Im Kaukasus des Jahres 2005 ist für Russland kein Sieg in Sicht. Rebellion hat dort Tradition. Am Fuße des Elbrus, des höchsten Kaukasus-Gipfels, hatten große Teile der Bevölkerung 1942 die einrückende deutsche Wehrmacht als Befreierin begrüßt. In Tschetschenien entfesselten die Großväter der heutigen Rebellen im Herbst 1942 einen Aufstand im Hinterland, um sich mit den Deutschen zu vereinen. Umfangreiche Dokumente darüber hält die russische Staatsmacht immer noch unter Verschluss. Wie schon in der Sowjetzeit vor Michail Gorbatschow gelten historische Streitfragen wieder als unerwünschter politischer Sprengstoff. Das offizielle Russlandbevorzugt ein geglättetes Geschichtsbild.

[Translation: In the Caucusus of the year 2005, no victory for Russia is in sight.
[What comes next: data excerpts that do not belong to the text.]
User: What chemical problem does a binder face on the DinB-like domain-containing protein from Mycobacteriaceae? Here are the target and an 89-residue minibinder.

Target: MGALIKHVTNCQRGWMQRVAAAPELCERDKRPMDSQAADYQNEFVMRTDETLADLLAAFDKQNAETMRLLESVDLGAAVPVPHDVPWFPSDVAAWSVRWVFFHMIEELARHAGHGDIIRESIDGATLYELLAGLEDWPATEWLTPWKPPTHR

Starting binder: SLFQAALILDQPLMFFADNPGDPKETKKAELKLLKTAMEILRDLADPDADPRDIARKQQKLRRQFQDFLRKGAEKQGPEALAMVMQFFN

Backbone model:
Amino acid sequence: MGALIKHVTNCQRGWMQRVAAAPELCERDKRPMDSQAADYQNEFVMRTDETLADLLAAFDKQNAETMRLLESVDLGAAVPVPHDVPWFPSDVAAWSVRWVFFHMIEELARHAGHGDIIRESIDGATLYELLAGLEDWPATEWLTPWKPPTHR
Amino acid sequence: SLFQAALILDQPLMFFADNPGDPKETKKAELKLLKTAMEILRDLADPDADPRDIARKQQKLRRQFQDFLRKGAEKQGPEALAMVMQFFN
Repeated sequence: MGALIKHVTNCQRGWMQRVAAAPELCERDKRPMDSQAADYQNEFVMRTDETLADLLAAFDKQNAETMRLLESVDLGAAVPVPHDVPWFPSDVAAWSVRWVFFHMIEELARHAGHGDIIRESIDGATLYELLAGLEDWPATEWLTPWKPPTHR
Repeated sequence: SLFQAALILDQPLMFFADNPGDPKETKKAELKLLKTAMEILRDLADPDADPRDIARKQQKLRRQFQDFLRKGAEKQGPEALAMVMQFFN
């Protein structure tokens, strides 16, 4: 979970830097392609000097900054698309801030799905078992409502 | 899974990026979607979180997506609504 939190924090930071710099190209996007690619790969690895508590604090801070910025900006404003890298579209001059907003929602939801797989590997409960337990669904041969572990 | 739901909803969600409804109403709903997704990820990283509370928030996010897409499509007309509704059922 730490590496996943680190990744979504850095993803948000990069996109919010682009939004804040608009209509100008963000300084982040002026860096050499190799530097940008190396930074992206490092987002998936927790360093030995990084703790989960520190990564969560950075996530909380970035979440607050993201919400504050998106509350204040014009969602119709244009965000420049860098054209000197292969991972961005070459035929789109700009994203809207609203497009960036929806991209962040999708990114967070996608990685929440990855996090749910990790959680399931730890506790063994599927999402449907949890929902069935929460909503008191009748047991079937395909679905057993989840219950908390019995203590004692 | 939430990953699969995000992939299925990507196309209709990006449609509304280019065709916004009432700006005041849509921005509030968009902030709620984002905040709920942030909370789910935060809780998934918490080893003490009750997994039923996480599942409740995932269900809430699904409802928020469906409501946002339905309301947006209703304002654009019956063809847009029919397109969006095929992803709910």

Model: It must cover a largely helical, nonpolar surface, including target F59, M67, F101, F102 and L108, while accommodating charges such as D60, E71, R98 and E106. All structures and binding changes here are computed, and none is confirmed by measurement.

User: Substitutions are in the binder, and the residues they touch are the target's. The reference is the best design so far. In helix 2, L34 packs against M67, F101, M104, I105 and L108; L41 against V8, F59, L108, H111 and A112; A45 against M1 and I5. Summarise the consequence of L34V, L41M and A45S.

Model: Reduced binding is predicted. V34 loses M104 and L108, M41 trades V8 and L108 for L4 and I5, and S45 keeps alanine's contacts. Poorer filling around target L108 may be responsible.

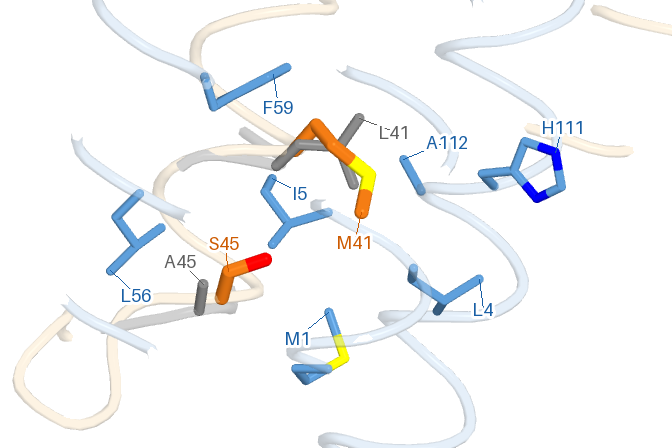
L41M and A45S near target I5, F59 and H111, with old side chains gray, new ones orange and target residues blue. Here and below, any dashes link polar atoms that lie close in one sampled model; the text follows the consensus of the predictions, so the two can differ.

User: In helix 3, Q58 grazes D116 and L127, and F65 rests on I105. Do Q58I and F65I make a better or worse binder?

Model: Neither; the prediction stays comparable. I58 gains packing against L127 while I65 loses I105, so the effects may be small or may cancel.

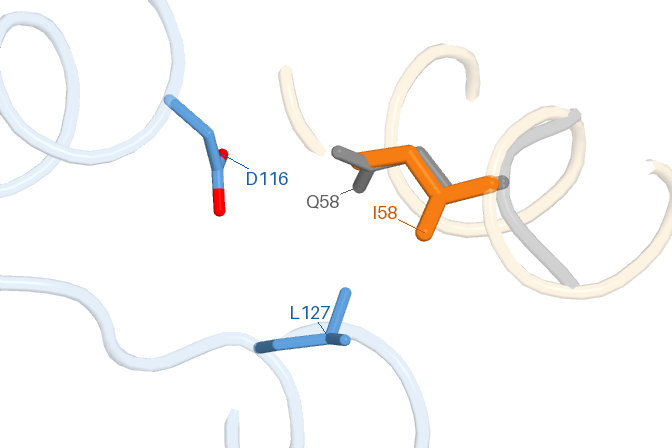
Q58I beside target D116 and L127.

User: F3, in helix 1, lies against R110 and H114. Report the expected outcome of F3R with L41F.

Rebellion has a tradition there. At the foot of the Elbrus, the highest Caucasian peak, large parts of the population in 1942 had greeted the advancing German Wehrmacht as a liberator. In Chechnya, the grandfathers of the present-day rebels in the spring of 1942 unleashed an uprising in the interior, in order to join forces with the Germans. A large number of documents about that are still being withheld by Russian authorities. As it used to be in the Soviet times before Mikhail Gorbachev, disputed historical qestions are regarded as unwanted political explosives. Official Russia prefers a smooth historical image.]

Salon just this week published a long review of two books on Stalin: The human monster by Andrew O'Hehir Salon 05/05/05.

O'Hehir discusses both Stalin: A Biography (2005) by Robert Service and Stalin: The Court of the Red Tsar (2004) by Simon Sebag Montefiore in this article.